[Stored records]
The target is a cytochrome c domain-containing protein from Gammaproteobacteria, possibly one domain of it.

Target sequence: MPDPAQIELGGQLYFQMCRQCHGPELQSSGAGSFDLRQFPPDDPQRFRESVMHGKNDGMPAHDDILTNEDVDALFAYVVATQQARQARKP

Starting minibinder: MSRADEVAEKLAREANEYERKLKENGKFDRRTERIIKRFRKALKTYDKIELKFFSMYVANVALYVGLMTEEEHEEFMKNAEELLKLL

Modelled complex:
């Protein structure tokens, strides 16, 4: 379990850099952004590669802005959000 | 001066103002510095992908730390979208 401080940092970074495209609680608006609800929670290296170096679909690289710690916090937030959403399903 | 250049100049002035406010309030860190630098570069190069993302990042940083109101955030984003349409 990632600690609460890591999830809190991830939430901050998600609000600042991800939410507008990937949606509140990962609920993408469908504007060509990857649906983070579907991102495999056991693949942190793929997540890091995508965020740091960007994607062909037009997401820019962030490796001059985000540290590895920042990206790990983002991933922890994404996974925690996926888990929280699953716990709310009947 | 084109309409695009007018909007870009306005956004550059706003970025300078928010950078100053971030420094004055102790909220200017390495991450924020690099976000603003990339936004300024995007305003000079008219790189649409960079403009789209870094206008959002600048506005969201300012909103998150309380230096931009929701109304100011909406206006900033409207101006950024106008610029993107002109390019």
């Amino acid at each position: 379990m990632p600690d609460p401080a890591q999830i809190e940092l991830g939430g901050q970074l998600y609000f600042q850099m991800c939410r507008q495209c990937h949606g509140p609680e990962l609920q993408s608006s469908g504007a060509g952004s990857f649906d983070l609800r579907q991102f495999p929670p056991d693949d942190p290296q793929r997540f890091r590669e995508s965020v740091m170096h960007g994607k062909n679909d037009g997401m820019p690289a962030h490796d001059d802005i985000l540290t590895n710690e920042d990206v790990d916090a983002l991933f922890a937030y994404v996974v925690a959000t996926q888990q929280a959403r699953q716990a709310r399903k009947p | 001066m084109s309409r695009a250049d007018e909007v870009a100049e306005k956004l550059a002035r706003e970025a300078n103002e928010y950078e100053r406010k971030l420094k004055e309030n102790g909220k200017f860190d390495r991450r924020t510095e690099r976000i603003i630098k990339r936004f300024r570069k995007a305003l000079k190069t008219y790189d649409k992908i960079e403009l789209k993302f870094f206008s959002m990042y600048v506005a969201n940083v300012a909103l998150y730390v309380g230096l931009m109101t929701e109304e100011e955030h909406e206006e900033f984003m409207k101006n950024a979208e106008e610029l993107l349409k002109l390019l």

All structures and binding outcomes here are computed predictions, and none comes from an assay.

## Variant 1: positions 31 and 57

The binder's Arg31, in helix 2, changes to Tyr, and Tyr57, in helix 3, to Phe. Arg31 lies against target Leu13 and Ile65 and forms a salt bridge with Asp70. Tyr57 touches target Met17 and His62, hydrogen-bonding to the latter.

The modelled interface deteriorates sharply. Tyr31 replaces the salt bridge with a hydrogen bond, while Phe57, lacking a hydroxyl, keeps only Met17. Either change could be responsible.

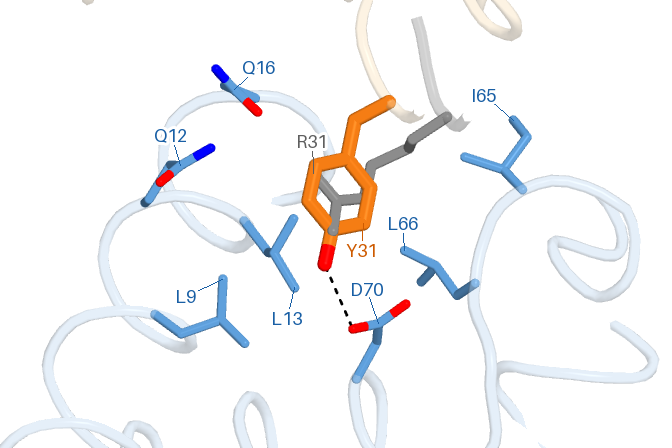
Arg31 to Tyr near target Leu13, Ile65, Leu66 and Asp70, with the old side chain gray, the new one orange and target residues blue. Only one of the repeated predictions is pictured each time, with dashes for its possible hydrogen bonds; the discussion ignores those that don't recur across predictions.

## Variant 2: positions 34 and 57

[TASK OBJECTIVE] Pictures do not go in the copy; print every entry exactly as it stands.

[RESULT FOR THIS EXERCISE]
The target is a cytochrome c domain-containing protein from Gammaproteobacteria, possibly one domain of it.

Target sequence: MPDPAQIELGGQLYFQMCRQCHGPELQSSGAGSFDLRQFPPDDPQRFRESVMHGKNDGMPAHDDILTNEDVDALFAYVVATQQARQARKP

Starting minibinder: MSRADEVAEKLAREANEYERKLKENGKFDRRTERIIKRFRKALKTYDKIELKFFSMYVANVALYVGLMTEEEHEEFMKNAEELLKLL

Modelled complex:
């Protein structure tokens, strides 16, 4: 379990850099952004590669802005959000 | 001066103002510095992908730390979208 401080940092970074495209609680608006609800929670290296170096679909690289710690916090937030959403399903 | 250049100049002035406010309030860190630098570069190069993302990042940083109101955030984003349409 990632600690609460890591999830809190991830939430901050998600609000600042991800939410507008990937949606509140990962609920993408469908504007060509990857649906983070579907991102495999056991693949942190793929997540890091995508965020740091960007994607062909037009997401820019962030490796001059985000540290590895920042990206790990983002991933922890994404996974925690996926888990929280699953716990709310009947 | 084109309409695009007018909007870009306005956004550059706003970025300078928010950078100053971030420094004055102790909220200017390495991450924020690099976000603003990339936004300024995007305003000079008219790189649409960079403009789209870094206008959002600048506005969201300012909103998150309380230096931009929701109304100011909406206006900033409207101006950024106008610029993107002109390019």
């Amino acid at each position: 379990m990632p600690d609460p401080a890591q999830i809190e940092l991830g939430g901050q970074l998600y609000f600042q850099m991800c939410r507008q495209c990937h949606g509140p609680e990962l609920q993408s608006s469908g504007a060509g952004s990857f649906d983070l609800r579907q991102f495999p929670p056991d693949d942190p290296q793929r997540f890091r590669e995508s965020v740091m170096h960007g994607k062909n679909d037009g997401m820019p690289a962030h490796d001059d802005i985000l540290t590895n710690e920042d990206v790990d916090a983002l991933f922890a937030y994404v996974v925690a959000t996926q888990q929280a959403r699953q716990a709310r399903k009947p | 001066m084109s309409r695009a250049d007018e909007v870009a100049e306005k956004l550059a002035r706003e970025a300078n103002e928010y950078e100053r406010k971030l420094k004055e309030n102790g909220k200017f860190d390495r991450r924020t510095e690099r976000i603003i630098k990339r936004f300024r570069k995007a305003l000079k190069t008219y790189d649409k992908i960079e403009l789209k993302f870094f206008s959002m990042y600048v506005a969201n940083v300012a909103l998150y730390v309380g230096l931009m109101t929701e109304e100011e955030h909406e206006e900033f984003m409207k101006n950024a979208e106008e610029l993107l349409k002109l390019l």

All structures and binding outcomes here are computed predictions, and none comes from an assay.

## Variant 1: positions 31 and 57

The binder's Arg31, in helix 2, changes to Tyr, and Tyr57, in helix 3, to Phe. Arg31 lies against target Leu13 and Ile65 and forms a salt bridge with Asp70. Tyr57 touches target Met17 and His62, hydrogen-bonding to the latter.

The modelled interface deteriorates sharply. Tyr31 replaces the salt bridge with a hydrogen bond, while Phe57, lacking a hydroxyl, keeps only Met17. Either change could be responsible.

Arg31 to Tyr near target Leu13, Ile65, Leu66 and Asp70, with the old side chain gray, the new one orange and target residues blue. Only one of the repeated predictions is pictured each time, with dashes for its possible hydrogen bonds; the discussion ignores those that don't recur across predictions.

## Variant 2: positions 34 and 57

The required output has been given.